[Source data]
------------------------------------------------------------
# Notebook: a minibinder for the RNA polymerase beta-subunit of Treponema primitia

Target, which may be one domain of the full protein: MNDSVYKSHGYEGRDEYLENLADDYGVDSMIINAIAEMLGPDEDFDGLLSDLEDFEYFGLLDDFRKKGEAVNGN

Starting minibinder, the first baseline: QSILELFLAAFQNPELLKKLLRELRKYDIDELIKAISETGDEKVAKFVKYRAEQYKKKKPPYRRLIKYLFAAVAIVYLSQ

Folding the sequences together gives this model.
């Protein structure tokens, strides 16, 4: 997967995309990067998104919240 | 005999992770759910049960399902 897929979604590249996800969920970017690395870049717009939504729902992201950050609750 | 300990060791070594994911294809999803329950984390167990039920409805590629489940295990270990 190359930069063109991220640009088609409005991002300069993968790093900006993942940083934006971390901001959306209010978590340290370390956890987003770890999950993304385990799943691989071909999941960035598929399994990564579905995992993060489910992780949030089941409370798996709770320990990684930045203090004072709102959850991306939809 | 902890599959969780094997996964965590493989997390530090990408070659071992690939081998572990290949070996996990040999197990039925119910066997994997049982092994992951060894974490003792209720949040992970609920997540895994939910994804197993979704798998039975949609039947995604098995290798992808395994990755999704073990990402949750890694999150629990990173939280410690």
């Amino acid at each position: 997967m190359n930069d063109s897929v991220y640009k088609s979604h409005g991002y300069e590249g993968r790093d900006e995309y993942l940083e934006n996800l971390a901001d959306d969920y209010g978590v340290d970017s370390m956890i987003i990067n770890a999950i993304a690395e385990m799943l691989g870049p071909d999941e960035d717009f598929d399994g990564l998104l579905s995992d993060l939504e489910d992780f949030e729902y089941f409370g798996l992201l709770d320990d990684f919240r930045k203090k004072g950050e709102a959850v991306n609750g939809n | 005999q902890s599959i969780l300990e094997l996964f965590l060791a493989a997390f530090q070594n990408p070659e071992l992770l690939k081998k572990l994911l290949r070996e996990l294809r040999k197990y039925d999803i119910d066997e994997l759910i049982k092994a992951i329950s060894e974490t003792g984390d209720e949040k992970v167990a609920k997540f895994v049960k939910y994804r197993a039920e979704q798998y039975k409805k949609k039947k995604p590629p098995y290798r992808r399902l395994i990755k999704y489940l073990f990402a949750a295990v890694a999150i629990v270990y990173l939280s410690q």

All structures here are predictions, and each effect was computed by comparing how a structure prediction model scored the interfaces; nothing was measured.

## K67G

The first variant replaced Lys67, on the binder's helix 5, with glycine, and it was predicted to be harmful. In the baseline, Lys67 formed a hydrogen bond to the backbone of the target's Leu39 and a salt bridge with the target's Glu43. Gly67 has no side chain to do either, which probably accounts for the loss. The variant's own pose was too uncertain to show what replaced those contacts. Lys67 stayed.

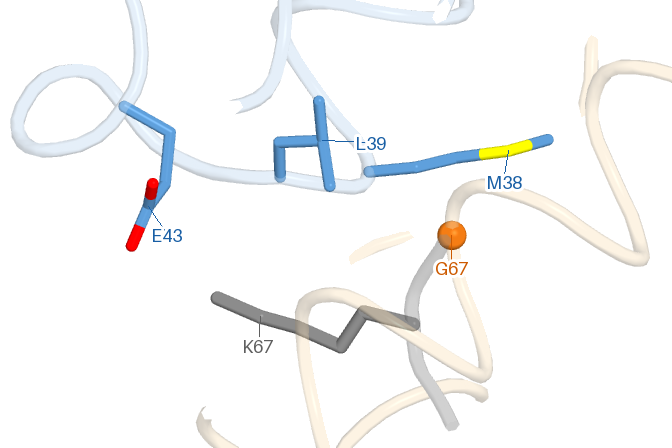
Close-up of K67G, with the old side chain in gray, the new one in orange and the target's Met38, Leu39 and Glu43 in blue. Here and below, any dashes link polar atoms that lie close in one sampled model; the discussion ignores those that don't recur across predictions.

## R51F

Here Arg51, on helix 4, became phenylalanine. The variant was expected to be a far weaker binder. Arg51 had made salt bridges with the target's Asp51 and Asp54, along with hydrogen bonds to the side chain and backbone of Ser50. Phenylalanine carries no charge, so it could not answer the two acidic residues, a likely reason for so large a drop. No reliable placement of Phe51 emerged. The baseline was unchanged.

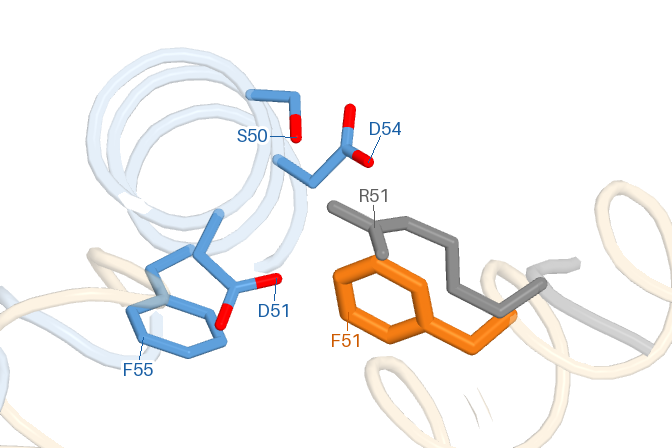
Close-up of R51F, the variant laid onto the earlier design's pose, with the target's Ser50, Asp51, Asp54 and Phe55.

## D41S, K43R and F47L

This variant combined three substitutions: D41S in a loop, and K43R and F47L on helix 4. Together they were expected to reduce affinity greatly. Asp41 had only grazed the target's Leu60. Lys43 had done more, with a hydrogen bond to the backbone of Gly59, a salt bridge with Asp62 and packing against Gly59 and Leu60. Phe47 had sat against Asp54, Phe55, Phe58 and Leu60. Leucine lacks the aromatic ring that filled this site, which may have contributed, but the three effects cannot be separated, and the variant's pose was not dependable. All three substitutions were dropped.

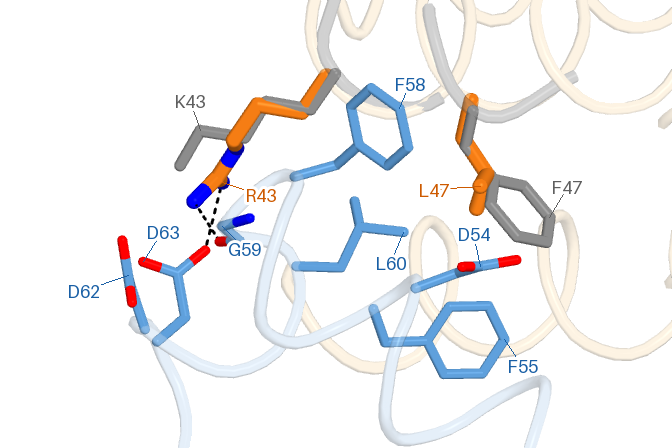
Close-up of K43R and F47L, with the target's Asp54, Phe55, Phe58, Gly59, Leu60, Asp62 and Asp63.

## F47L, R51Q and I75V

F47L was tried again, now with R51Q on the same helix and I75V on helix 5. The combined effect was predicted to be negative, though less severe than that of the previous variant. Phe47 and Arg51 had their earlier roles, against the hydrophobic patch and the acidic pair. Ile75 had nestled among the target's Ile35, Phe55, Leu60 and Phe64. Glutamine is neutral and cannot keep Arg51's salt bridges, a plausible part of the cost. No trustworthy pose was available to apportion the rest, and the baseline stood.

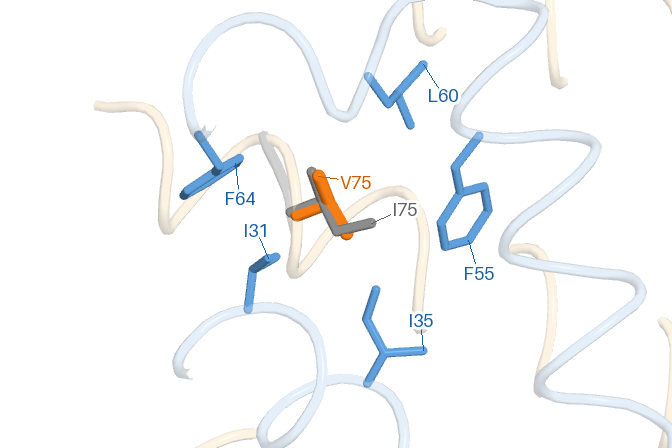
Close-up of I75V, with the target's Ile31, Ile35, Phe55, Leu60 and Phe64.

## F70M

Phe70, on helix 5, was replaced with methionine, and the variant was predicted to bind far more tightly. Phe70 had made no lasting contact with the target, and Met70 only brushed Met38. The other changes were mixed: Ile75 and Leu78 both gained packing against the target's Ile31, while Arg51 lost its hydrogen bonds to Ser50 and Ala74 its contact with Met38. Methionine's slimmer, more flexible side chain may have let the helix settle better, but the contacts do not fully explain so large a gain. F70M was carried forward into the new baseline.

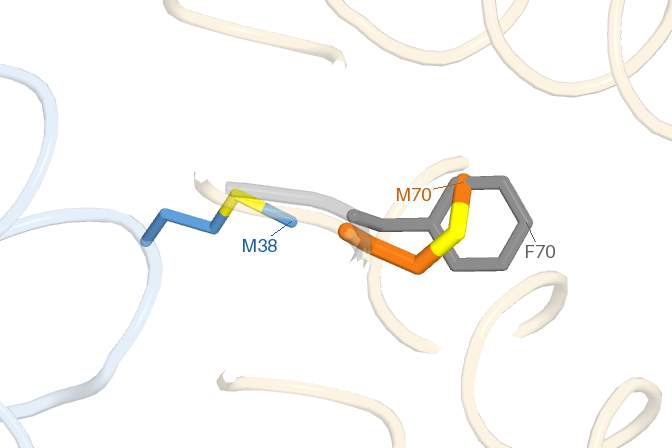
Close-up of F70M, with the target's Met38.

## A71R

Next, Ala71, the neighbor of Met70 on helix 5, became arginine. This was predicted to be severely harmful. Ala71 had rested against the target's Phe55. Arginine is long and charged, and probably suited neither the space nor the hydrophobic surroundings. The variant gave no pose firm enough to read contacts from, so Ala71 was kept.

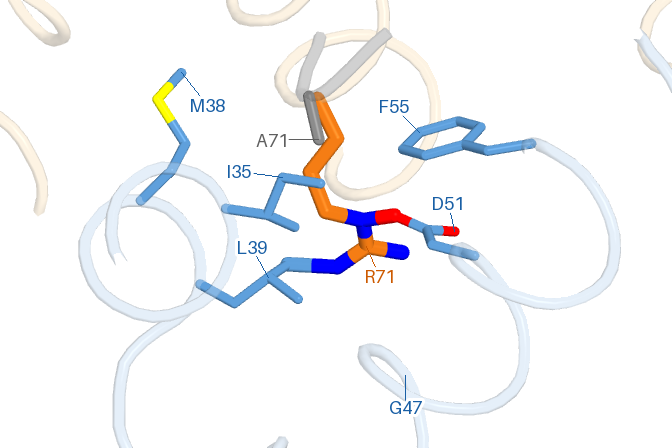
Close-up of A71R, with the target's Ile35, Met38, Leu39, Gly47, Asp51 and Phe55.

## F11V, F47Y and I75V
------------------------------------------------------------
Problem statement:
Repeat every record above exactly. The pictures do not belong in the copy.

Task response:
# Notebook: a minibinder for the RNA polymerase beta-subunit of Treponema primitia

Target, which may be one domain of the full protein: MNDSVYKSHGYEGRDEYLENLADDYGVDSMIINAIAEMLGPDEDFDGLLSDLEDFEYFGLLDDFRKKGEAVNGN

Starting minibinder, the first baseline: QSILELFLAAFQNPELLKKLLRELRKYDIDELIKAISETGDEKVAKFVKYRAEQYKKKKPPYRRLIKYLFAAVAIVYLSQ

Folding the sequences together gives this model.
């Protein structure tokens, strides 16, 4: 997967995309990067998104919240 | 005999992770759910049960399902 897929979604590249996800969920970017690395870049717009939504729902992201950050609750 | 300990060791070594994911294809999803329950984390167990039920409805590629489940295990270990 190359930069063109991220640009088609409005991002300069993968790093900006993942940083934006971390901001959306209010978590340290370390956890987003770890999950993304385990799943691989071909999941960035598929399994990564579905995992993060489910992780949030089941409370798996709770320990990684930045203090004072709102959850991306939809 | 902890599959969780094997996964965590493989997390530090990408070659071992690939081998572990290949070996996990040999197990039925119910066997994997049982092994992951060894974490003792209720949040992970609920997540895994939910994804197993979704798998039975949609039947995604098995290798992808395994990755999704073990990402949750890694999150629990990173939280410690």
């Amino acid at each position: 997967m190359n930069d063109s897929v991220y640009k088609s979604h409005g991002y300069e590249g993968r790093d900006e995309y993942l940083e934006n996800l971390a901001d959306d969920y209010g978590v340290d970017s370390m956890i987003i990067n770890a999950i993304a690395e385990m799943l691989g870049p071909d999941e960035d717009f598929d399994g990564l998104l579905s995992d993060l939504e489910d992780f949030e729902y089941f409370g798996l992201l709770d320990d990684f919240r930045k203090k004072g950050e709102a959850v991306n609750g939809n | 005999q902890s599959i969780l300990e094997l996964f965590l060791a493989a997390f530090q070594n990408p070659e071992l992770l690939k081998k572990l994911l290949r070996e996990l294809r040999k197990y039925d999803i119910d066997e994997l759910i049982k092994a992951i329950s060894e974490t003792g984390d209720e949040k992970v167990a609920k997540f895994v049960k939910y994804r197993a039920e979704q798998y039975k409805k949609k039947k995604p590629p098995y290798r992808r399902l395994i990755k999704y489940l073990f990402a949750a295990v890694a999150i629990v270990y990173l939280s410690q």

All structures here are predictions, and each effect was computed by comparing how a structure prediction model scored the interfaces; nothing was measured.

## K67G

The first variant replaced Lys67, on the binder's helix 5, with glycine, and it was predicted to be harmful. In the baseline, Lys67 formed a hydrogen bond to the backbone of the target's Leu39 and a salt bridge with the target's Glu43. Gly67 has no side chain to do either, which probably accounts for the loss. The variant's own pose was too uncertain to show what replaced those contacts. Lys67 stayed.

Close-up of K67G, with the old side chain in gray, the new one in orange and the target's Met38, Leu39 and Glu43 in blue. Here and below, any dashes link polar atoms that lie close in one sampled model; the discussion ignores those that don't recur across predictions.

## R51F

Here Arg51, on helix 4, became phenylalanine. The variant was expected to be a far weaker binder. Arg51 had made salt bridges with the target's Asp51 and Asp54, along with hydrogen bonds to the side chain and backbone of Ser50. Phenylalanine carries no charge, so it could not answer the two acidic residues, a likely reason for so large a drop. No reliable placement of Phe51 emerged. The baseline was unchanged.

Close-up of R51F, the variant laid onto the earlier design's pose, with the target's Ser50, Asp51, Asp54 and Phe55.

## D41S, K43R and F47L

This variant combined three substitutions: D41S in a loop, and K43R and F47L on helix 4. Together they were expected to reduce affinity greatly. Asp41 had only grazed the target's Leu60. Lys43 had done more, with a hydrogen bond to the backbone of Gly59, a salt bridge with Asp62 and packing against Gly59 and Leu60. Phe47 had sat against Asp54, Phe55, Phe58 and Leu60. Leucine lacks the aromatic ring that filled this site, which may have contributed, but the three effects cannot be separated, and the variant's pose was not dependable. All three substitutions were dropped.

Close-up of K43R and F47L, with the target's Asp54, Phe55, Phe58, Gly59, Leu60, Asp62 and Asp63.

## F47L, R51Q and I75V

F47L was tried again, now with R51Q on the same helix and I75V on helix 5. The combined effect was predicted to be negative, though less severe than that of the previous variant. Phe47 and Arg51 had their earlier roles, against the hydrophobic patch and the acidic pair. Ile75 had nestled among the target's Ile35, Phe55, Leu60 and Phe64. Glutamine is neutral and cannot keep Arg51's salt bridges, a plausible part of the cost. No trustworthy pose was available to apportion the rest, and the baseline stood.

Close-up of I75V, with the target's Ile31, Ile35, Phe55, Leu60 and Phe64.

## F70M

Phe70, on helix 5, was replaced with methionine, and the variant was predicted to bind far more tightly. Phe70 had made no lasting contact with the target, and Met70 only brushed Met38. The other changes were mixed: Ile75 and Leu78 both gained packing against the target's Ile31, while Arg51 lost its hydrogen bonds to Ser50 and Ala74 its contact with Met38. Methionine's slimmer, more flexible side chain may have let the helix settle better, but the contacts do not fully explain so large a gain. F70M was carried forward into the new baseline.

Close-up of F70M, with the target's Met38.

## A71R

Next, Ala71, the neighbor of Met70 on helix 5, became arginine. This was predicted to be severely harmful. Ala71 had rested against the target's Phe55. Arginine is long and charged, and probably suited neither the space nor the hydrophobic surroundings. The variant gave no pose firm enough to read contacts from, so Ala71 was kept.

Close-up of A71R, with the target's Ile35, Met38, Leu39, Gly47, Asp51 and Phe55.

## F11V, F47Y and I75V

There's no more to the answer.